At the same time, the newly laid structure can be protected by the anticorrosion current flowing from the structure 101.

As described above, according to the present invention, an electrode is embedded around a metal structure buried in the ground to make the electrode more noble than the structure, so that the metal buried in the ground is used. Structures can be returned to the soil more quickly.

It should be noted that the present invention is not limited to the embodiments described above, and many modifications and combinations can be carried out by a person having ordinary knowledge in the art within the technical idea of the present invention. That is clear.

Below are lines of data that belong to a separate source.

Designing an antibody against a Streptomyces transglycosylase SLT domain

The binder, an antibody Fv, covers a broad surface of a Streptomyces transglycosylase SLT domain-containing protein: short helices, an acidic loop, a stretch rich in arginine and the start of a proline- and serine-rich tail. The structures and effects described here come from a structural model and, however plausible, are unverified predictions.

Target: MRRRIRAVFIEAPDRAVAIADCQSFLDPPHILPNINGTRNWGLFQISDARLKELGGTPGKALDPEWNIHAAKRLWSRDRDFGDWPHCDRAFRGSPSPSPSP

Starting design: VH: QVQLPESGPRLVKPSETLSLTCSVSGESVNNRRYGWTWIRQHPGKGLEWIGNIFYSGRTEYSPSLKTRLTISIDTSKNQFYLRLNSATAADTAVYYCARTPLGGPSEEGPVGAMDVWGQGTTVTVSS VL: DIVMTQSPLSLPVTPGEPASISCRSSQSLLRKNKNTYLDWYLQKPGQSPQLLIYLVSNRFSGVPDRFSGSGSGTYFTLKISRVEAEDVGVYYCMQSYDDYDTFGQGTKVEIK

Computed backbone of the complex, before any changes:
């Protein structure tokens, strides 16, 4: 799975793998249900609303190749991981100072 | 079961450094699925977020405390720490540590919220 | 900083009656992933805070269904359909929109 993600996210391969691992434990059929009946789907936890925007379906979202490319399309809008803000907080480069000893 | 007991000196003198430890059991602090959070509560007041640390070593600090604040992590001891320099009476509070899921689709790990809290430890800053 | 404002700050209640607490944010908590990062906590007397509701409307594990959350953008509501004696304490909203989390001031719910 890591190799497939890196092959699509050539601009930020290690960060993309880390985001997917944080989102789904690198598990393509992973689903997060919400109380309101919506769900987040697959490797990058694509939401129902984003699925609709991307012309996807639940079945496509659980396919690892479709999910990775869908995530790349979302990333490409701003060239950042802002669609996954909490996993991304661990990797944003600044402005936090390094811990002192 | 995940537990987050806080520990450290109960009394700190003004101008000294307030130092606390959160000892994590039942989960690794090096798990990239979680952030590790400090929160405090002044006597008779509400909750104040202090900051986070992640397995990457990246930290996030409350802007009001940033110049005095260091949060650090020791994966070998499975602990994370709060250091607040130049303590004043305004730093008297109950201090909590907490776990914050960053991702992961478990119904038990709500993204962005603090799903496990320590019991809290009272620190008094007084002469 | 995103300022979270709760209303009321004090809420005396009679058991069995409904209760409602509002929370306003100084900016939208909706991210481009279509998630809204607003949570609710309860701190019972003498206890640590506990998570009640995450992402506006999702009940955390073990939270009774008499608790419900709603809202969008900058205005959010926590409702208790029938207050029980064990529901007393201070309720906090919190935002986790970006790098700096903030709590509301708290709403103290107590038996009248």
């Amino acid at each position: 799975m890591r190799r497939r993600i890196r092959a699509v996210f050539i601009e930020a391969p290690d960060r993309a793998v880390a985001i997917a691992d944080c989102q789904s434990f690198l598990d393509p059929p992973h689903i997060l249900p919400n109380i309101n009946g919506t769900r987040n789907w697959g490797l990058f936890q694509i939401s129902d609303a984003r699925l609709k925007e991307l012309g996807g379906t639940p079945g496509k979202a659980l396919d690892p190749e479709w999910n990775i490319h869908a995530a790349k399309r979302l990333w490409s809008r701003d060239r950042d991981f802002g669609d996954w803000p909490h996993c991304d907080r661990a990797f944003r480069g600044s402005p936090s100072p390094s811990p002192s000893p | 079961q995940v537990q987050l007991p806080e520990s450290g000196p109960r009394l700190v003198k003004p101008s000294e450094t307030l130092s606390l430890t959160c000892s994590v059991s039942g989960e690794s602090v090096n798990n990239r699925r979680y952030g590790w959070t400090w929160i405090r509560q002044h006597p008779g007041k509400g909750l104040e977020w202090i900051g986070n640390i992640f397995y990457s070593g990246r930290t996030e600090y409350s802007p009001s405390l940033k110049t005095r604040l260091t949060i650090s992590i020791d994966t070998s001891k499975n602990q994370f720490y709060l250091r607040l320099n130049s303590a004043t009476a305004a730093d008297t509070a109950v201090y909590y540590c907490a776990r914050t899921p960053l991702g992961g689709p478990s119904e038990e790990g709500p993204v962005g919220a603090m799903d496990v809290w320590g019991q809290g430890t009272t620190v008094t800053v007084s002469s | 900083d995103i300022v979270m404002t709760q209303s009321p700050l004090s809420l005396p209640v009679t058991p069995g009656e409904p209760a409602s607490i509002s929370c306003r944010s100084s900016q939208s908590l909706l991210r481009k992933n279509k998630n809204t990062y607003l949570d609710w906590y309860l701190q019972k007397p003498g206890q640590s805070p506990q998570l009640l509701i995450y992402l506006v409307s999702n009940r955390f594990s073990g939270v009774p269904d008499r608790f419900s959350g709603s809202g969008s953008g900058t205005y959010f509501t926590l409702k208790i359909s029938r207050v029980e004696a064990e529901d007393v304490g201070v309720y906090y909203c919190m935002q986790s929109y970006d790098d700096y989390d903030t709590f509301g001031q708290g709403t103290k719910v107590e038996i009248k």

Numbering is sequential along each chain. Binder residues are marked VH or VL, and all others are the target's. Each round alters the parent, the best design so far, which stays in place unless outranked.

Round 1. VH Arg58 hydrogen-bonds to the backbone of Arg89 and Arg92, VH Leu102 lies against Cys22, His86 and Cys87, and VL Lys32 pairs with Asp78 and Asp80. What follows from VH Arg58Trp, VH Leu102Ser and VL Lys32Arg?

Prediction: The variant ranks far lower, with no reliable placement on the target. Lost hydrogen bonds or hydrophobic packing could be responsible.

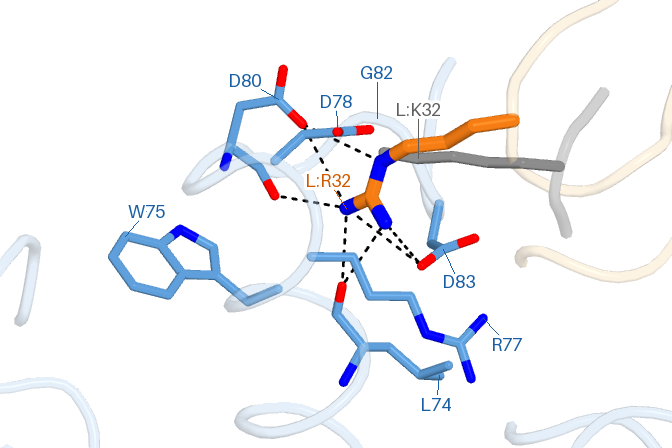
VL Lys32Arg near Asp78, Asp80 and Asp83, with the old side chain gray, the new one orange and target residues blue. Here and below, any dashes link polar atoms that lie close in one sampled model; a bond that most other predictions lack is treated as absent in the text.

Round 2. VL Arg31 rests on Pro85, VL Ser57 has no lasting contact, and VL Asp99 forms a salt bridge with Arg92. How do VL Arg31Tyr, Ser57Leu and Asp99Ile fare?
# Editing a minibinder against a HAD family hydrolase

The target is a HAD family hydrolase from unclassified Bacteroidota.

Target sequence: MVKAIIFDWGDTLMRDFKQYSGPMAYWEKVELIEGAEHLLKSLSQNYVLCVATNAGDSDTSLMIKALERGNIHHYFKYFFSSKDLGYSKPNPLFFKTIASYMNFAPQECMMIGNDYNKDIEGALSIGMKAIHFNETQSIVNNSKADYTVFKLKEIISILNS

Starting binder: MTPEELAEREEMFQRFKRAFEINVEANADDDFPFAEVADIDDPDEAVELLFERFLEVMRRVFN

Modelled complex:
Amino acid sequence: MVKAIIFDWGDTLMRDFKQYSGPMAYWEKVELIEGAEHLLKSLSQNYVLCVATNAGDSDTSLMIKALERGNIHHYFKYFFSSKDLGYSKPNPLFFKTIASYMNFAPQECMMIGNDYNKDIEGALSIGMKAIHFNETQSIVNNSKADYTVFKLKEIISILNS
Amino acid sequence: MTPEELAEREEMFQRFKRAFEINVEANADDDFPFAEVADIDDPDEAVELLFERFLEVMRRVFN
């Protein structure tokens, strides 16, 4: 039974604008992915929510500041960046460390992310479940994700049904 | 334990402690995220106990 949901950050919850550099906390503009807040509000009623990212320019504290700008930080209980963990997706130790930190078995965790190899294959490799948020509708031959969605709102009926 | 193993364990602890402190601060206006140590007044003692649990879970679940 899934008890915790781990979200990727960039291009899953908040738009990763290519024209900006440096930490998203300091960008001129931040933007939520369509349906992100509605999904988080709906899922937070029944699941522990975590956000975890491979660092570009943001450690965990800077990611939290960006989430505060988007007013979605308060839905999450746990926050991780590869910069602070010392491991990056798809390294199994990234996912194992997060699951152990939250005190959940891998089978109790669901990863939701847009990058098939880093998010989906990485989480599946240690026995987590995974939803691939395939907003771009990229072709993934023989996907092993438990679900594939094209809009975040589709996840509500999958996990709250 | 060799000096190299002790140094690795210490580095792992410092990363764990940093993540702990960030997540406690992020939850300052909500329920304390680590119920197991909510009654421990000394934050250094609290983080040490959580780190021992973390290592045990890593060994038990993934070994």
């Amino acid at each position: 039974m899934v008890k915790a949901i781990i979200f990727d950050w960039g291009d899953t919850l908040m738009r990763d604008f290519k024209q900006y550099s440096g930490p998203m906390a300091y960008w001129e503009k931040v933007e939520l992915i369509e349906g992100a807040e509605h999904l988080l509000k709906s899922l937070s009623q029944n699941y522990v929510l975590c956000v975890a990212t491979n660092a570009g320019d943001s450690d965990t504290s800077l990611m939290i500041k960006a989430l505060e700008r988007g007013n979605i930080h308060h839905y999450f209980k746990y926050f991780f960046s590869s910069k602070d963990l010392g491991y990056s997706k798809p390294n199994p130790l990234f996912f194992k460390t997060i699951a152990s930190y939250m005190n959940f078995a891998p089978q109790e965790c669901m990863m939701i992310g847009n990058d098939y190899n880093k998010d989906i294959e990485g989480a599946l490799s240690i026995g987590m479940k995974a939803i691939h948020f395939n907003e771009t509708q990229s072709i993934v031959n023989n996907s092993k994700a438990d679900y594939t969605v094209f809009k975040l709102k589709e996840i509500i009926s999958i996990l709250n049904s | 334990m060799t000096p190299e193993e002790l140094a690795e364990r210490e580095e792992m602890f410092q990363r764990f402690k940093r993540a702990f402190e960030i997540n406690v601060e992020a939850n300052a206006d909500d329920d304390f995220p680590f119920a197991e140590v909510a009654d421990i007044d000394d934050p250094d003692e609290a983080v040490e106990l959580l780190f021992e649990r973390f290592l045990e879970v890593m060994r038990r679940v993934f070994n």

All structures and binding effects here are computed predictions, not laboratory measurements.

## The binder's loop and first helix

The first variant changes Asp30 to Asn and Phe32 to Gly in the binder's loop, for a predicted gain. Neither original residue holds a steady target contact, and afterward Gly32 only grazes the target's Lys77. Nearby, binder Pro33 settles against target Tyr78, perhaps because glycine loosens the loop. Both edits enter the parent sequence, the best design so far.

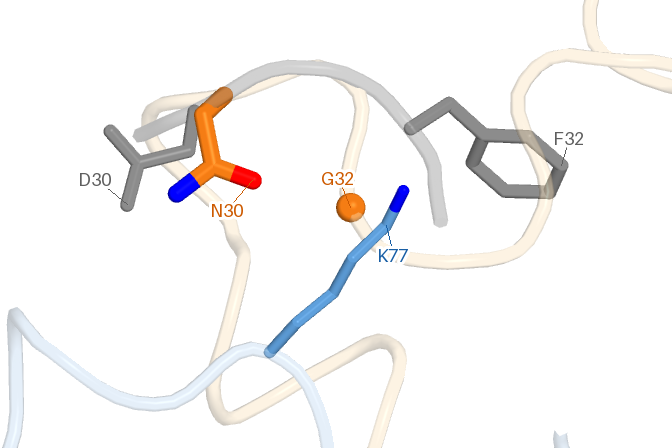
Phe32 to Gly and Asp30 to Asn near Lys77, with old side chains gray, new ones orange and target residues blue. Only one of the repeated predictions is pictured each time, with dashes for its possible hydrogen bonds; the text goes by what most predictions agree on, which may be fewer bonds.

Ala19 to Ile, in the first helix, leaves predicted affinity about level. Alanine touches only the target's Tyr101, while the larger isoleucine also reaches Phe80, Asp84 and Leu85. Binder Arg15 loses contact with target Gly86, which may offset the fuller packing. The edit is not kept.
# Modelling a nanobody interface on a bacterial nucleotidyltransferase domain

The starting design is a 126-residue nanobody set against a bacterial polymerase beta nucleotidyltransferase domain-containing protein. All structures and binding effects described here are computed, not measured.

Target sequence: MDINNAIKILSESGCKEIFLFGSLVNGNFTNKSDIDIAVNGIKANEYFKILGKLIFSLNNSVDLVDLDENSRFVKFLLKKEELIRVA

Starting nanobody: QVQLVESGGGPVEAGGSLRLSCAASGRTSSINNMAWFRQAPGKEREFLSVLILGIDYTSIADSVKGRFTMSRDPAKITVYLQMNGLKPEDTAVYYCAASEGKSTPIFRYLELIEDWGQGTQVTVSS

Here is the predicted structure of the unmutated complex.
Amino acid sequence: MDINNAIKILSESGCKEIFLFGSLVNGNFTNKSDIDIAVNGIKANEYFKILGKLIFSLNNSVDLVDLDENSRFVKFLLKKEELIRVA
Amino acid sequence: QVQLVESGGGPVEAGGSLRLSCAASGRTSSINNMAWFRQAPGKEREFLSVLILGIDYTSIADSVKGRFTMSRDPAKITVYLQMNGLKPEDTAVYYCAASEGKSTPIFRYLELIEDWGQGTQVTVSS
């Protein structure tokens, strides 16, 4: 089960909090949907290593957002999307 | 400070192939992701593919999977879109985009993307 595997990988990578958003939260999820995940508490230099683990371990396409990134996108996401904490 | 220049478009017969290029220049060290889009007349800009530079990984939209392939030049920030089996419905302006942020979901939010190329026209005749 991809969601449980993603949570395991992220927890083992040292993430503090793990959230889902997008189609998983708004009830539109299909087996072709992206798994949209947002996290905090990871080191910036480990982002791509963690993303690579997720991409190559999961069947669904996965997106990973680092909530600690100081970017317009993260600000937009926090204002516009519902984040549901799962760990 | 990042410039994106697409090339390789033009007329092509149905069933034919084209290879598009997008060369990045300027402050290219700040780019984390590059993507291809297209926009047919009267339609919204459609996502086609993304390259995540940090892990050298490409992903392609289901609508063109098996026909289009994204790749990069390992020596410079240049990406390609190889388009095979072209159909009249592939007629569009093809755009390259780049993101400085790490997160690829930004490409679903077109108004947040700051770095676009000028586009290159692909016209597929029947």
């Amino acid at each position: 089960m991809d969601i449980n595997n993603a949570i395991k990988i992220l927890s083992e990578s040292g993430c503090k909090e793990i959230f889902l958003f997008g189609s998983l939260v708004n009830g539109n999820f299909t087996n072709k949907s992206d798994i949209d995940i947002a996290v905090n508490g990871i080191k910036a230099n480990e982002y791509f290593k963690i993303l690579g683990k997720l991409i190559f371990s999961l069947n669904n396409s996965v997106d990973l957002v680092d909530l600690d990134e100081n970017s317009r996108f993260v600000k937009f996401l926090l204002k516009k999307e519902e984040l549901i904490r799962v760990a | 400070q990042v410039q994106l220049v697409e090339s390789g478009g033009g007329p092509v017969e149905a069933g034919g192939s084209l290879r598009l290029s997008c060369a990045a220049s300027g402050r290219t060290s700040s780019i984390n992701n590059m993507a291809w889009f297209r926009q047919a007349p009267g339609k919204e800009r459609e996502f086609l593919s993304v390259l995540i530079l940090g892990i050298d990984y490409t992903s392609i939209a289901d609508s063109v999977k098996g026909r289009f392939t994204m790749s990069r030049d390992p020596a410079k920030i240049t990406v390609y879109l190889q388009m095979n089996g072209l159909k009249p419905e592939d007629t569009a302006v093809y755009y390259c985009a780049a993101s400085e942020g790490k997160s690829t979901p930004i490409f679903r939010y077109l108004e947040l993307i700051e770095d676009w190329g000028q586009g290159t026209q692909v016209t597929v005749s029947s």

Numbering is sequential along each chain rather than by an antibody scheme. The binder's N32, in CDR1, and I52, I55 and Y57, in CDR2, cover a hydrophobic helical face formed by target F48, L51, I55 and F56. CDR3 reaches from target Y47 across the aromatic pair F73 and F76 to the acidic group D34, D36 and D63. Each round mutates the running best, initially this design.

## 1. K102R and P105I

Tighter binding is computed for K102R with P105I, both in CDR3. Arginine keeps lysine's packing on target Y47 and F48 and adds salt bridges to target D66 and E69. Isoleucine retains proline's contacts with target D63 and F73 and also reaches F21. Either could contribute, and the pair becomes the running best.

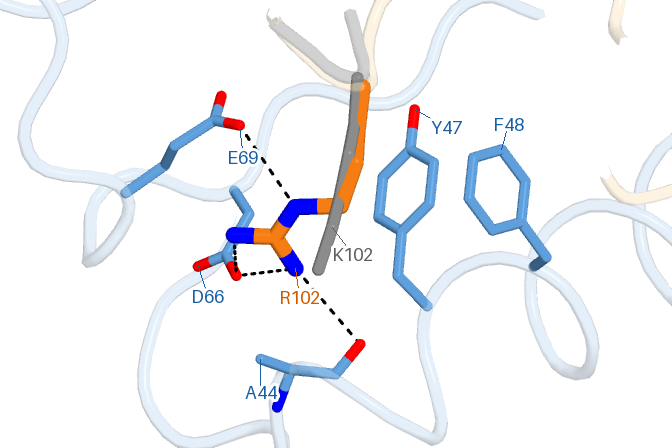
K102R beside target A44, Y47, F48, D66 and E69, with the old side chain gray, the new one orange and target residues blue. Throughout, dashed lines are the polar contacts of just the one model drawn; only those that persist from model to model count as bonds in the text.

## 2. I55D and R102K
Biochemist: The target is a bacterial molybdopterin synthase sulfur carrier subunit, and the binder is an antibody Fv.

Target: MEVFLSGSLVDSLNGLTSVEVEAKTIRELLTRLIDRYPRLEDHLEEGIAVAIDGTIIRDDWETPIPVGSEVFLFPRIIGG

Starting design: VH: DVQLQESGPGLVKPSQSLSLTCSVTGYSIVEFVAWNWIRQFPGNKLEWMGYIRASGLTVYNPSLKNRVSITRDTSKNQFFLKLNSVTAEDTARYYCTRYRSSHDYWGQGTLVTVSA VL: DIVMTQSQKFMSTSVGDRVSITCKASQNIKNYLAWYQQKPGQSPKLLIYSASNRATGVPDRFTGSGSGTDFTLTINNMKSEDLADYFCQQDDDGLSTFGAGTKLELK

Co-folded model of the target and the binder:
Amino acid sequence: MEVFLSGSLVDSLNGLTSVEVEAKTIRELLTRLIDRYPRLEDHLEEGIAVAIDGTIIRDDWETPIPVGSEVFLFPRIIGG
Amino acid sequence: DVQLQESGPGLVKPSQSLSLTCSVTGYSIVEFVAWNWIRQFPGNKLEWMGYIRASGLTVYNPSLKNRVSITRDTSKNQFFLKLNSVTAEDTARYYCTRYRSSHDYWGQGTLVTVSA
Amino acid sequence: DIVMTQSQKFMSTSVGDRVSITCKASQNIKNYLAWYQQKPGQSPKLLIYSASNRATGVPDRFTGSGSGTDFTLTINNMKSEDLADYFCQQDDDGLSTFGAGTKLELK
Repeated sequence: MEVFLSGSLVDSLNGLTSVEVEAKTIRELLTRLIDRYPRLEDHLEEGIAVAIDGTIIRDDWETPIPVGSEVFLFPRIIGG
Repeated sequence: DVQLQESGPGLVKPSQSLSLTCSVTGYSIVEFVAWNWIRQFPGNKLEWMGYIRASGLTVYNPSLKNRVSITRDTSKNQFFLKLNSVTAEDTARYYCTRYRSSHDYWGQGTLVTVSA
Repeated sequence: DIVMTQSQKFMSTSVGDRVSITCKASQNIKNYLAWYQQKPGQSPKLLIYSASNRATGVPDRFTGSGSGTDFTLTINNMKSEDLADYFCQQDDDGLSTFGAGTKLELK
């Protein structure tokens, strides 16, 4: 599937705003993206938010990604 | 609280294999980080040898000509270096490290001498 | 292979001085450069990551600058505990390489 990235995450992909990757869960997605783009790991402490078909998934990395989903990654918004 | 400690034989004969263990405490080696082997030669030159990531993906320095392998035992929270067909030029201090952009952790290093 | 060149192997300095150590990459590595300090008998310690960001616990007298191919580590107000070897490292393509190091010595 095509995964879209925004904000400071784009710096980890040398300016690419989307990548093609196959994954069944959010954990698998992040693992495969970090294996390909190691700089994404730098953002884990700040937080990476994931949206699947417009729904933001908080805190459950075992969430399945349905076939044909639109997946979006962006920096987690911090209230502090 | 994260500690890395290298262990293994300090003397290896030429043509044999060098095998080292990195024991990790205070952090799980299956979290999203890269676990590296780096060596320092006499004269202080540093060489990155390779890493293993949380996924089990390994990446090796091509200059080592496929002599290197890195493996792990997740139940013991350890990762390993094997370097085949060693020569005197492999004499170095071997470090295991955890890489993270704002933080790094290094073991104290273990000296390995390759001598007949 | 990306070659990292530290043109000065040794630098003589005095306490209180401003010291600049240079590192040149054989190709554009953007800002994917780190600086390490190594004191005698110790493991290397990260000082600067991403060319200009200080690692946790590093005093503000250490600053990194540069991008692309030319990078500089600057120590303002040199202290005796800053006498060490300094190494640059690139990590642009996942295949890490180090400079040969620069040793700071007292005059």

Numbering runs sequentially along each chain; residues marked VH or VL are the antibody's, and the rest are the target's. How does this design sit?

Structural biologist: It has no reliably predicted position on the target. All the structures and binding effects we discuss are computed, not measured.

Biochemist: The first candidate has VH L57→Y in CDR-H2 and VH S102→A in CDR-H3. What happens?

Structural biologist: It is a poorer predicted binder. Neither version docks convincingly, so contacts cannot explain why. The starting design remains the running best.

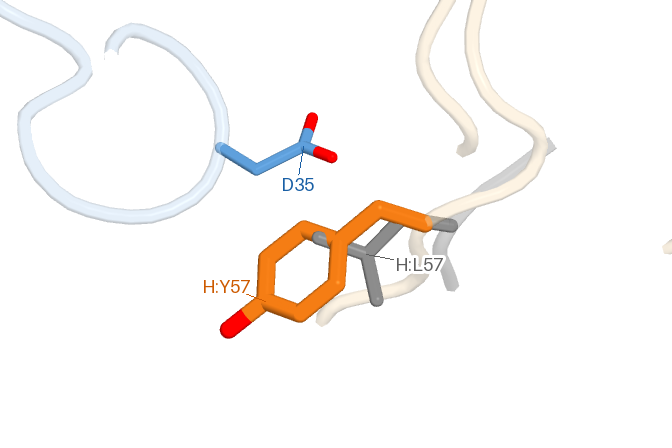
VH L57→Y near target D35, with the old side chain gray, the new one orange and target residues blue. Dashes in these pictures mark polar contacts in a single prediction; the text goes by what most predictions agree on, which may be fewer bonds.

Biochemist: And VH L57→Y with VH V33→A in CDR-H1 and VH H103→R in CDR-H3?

101 ... structure, 102 ... first wiring, 103 ... electrode, 104 ... second wiring, 105 ... switch, 110 ... soil, 111 ... ground.

Claims

Structures made of metal and buried in the ground,
The first wiring connected to the structure and
Electrodes buried in the ground composed of metal and in which the structure is buried,
The second wiring connected to the electrode and
A switch for turning on / off the conduction state between the first wiring and the second wiring is provided.
With the switch turned on, the electrodes are in a more noble state than the structure.
A structure management system characterized in that the distance between the structure and the electrode is within a range in which electrons generated when the metal constituting the structure is ionized can reach the electrode.
In the structure management system according to claim 1,
A structure management system characterized in that the electrode is made of a metal having a lower ionization tendency than the metal constituting the structure.
In the structure management system according to claim 1,
With the switch turned on, a DC power supply is further provided in which the side of the electrode is connected to the negative electrode and the side of the structure is connected to the positive electrode.
A structure management system characterized in that when the switch is turned on, an electric current directed from the structure to the electrodes flows through the soil.
In the structure management system according to any one of claims 1 to 3,
A structure management system comprising any of a voltmeter, an ammeter, and a coulomb meter connected to the first wiring or the second wiring.